The mixed-leaf forests tend to grow in areas with non-calcareous brown forest soil overlying bedrock made of sandstone, claystone, and siltstone. Closer to the coast, the temperature tends to be milder; in these areas, the predominant oak trees are accompanied by Olea europaea (var. europaea), Pinus brutia, and Pistacius terebinthus (var. terebinthus). Further inland, where the temperatures get colder, more species join the mix: Acer campestre (subspecies campestre), Carpinus orientalis, Fraxinus ornus, and Platanus orientalis. Herbaceous plant growth covers about 60% of the mixed-leaf forests' area and, like the unmixed forests, is dominated by Lolium perenne. Other herbaceous species in these areas include Agrostis stolonifera, Anthemis tinctoria (var. tinctoria), Briza maxima, Glaucium flavum, Helianthemum nummularium, Origanum vulgare, Phleum subulatum, Psorolea bituminosa, Rapistrum rugosum, and Scabiosa atropurpurea.

In some places, the oak forests have been destroyed by human activity, turning them into maquis shrubland. In these areas, the typical maquis species are accompanied by ruderal species such as Centaurea calcitrapa (var. calcitrapa), Crepis vesicaria, Plantago lanceolata, Psorolea bituminosa, Euphorbia amygdaloides (var. amygdaloides), Malva sylvestris, Cirsium italicum, Dactylis glomerata (subspecies hispanica), and Hypericum perforatum. Because of the low tree cover, there is thick growth of grassy plants, and a high diversity of species. The predominant species is Lolium perenne.

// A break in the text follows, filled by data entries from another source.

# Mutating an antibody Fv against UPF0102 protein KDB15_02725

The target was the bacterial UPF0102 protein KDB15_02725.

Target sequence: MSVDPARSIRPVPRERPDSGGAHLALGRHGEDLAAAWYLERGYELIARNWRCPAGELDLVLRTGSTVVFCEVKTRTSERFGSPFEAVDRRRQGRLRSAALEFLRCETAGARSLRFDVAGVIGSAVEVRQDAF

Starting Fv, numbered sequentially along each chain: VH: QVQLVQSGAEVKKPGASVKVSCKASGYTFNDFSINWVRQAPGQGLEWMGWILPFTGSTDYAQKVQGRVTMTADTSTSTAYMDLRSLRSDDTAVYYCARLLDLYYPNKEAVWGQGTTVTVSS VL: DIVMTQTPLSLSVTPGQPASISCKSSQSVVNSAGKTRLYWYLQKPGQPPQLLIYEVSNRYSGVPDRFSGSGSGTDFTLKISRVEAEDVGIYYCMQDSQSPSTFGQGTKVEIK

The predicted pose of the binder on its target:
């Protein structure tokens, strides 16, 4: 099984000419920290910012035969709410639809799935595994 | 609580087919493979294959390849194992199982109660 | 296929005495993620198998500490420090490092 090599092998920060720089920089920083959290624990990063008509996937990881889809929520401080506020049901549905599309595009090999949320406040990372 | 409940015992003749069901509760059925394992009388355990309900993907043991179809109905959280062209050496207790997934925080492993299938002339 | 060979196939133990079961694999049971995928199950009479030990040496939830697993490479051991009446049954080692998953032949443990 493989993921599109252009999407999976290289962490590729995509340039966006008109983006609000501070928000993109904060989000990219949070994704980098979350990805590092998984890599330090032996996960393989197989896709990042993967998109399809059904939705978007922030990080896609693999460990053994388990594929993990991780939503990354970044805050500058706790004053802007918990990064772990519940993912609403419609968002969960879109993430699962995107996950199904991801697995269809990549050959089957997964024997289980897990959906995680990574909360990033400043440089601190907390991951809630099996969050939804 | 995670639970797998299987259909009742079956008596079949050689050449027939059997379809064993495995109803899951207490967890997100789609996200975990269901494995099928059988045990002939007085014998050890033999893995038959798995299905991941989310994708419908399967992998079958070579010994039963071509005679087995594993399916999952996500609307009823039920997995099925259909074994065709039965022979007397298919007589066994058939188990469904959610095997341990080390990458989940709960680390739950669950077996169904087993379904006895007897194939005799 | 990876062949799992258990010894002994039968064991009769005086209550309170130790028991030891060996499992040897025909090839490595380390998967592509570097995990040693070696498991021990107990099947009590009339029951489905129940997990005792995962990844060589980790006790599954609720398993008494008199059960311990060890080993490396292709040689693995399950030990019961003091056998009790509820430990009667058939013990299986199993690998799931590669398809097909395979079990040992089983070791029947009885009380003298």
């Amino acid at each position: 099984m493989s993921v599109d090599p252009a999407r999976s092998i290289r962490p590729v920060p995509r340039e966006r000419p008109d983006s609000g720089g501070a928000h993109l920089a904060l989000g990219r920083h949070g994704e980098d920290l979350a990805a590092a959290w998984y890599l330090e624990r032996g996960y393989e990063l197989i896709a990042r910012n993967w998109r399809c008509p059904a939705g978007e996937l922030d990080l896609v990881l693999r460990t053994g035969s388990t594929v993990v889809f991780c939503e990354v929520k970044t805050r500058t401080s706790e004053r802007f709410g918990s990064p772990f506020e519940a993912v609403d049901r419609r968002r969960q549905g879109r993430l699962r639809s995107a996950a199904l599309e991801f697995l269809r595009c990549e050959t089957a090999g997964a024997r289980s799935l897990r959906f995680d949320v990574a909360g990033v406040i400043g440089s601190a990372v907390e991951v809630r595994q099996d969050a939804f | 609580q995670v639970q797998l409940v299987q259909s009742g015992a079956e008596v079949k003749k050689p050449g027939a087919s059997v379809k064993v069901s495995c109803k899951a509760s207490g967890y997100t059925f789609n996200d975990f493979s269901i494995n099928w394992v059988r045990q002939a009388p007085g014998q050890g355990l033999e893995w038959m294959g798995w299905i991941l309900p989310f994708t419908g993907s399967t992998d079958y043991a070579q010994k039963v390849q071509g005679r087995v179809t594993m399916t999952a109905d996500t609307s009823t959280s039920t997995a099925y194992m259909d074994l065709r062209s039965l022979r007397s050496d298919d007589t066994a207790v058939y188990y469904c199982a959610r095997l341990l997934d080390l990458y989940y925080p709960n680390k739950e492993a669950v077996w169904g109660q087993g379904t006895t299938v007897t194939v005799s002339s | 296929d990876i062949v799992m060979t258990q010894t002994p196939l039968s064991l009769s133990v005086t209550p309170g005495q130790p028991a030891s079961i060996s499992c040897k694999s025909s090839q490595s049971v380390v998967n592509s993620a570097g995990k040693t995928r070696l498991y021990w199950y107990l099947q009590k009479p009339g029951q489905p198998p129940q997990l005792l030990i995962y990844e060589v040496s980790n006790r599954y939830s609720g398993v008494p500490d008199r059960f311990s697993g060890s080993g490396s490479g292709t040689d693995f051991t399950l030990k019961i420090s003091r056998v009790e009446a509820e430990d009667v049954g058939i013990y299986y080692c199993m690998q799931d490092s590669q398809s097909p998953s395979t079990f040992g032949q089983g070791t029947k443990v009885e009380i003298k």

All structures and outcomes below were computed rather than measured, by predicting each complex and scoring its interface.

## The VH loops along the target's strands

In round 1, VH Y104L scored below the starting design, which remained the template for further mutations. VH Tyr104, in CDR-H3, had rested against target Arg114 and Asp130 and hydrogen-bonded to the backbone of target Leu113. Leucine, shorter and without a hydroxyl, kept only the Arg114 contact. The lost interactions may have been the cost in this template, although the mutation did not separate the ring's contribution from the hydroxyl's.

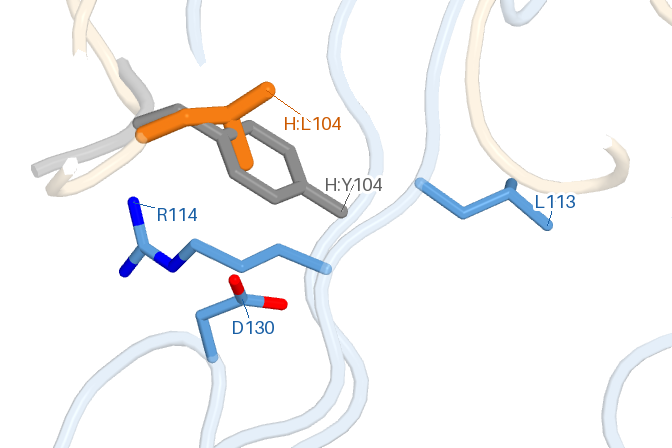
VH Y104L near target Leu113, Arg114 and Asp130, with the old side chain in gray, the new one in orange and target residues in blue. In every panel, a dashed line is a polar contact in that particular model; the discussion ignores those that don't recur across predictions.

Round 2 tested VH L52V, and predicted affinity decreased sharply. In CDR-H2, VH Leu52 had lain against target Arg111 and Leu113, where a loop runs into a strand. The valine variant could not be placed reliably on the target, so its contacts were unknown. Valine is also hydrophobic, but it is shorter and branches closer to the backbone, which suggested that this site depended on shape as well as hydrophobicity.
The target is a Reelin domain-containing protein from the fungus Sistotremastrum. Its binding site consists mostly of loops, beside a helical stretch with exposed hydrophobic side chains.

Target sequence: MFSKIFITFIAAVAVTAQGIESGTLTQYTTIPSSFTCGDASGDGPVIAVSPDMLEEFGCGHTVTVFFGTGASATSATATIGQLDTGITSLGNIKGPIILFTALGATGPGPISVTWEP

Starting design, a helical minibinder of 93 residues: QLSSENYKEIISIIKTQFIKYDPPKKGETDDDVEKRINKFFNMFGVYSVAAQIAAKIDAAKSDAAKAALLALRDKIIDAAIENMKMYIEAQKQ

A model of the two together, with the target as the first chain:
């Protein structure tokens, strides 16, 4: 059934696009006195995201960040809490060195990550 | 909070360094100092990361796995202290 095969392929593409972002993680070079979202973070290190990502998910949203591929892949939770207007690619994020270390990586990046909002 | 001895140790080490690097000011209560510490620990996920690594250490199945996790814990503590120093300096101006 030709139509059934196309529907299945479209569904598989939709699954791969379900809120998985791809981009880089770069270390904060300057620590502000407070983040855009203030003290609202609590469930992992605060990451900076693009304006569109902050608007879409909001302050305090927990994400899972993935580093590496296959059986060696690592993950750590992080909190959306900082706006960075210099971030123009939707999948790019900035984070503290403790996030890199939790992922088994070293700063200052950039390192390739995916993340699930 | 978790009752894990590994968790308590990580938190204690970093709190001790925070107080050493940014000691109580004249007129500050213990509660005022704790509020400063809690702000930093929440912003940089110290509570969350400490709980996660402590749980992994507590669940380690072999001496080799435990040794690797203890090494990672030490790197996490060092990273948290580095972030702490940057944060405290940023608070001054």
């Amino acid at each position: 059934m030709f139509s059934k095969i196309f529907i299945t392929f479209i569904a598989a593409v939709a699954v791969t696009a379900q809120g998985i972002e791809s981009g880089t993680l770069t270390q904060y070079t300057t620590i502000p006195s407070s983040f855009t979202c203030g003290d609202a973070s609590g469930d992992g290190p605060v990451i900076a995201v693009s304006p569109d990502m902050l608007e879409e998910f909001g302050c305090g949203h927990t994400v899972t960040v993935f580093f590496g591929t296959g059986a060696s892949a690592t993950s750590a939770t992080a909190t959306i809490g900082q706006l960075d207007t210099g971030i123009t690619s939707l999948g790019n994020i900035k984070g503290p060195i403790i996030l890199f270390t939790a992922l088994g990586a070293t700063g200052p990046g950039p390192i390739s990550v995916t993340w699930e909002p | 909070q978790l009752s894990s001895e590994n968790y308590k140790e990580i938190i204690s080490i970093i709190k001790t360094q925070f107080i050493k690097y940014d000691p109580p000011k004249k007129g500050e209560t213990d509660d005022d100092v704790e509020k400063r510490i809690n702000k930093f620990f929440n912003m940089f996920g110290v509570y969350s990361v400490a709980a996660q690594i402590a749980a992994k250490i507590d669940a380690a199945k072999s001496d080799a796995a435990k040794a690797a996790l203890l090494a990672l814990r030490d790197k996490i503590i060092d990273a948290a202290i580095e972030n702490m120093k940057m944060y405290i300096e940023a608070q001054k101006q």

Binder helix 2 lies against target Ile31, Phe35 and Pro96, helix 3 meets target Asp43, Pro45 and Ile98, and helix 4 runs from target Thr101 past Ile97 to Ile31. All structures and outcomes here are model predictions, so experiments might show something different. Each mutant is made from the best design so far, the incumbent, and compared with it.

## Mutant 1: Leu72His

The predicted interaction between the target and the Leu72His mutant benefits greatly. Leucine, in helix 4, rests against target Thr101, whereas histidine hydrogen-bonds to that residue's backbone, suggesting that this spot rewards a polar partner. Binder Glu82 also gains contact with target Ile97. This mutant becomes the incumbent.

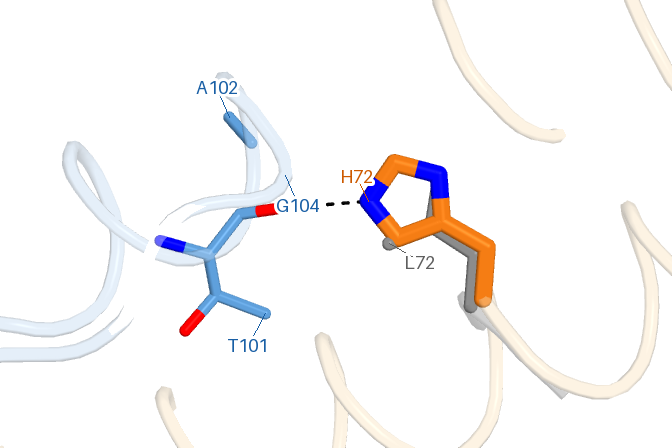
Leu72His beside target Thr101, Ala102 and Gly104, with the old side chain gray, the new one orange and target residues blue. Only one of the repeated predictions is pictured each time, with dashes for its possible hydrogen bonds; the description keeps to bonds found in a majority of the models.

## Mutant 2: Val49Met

==== Hornbeam forests ====
Forests predominated by Carpinus orientalis, the eastern hornbeam, are less common on Mount Ganos than oak forests. Other tree species mixed in include Acer campestre (subspecies campestre), Fraxinus ornus, and Quercus robur (subspecies robur). The tree and shrub cover in these hornbeam forests is extensive, which inhibits growth of herbaceous plants below. The predominant species of this layer is Torilis arvensis. Other species include Anthemis cretica, Cirsium baytopae, Digitalis lanata, Melilotus alba, Onopordum tauricum, and Raphanus rapistrum.

==== Linden forests ====
Locally, there are patches of forest where the main species is Tilia argentea, the silver linden. These grow in brown forest soils on bedrock containing a mixture of sandstone, claystone, and siltstone. The lindens are mixed in with oak, ash, and hornbeam trees. Shrubs include Ligustrum vulgare, Rosa canina, Rubus hirtus, and Smilax excelsa, but their coverage rate is relatively low, allowing herbaceous plants to grow in the understory. The dominant herbaceous plant species is Ranunculus constantinopolitanus; other common species include Anthemis cretica, Brachypodium sylvaticum, Centaurea calcitrapa (var. calcitrapa), Cynosurus echinatus, Euphorbia helioscopia, Geraniaum molle, Hypericum bithynicum, Lolium perenne, Poa trivialis, and Trifolium campestre. Asperula tenella and Cardamine pratensis are more rarely seen.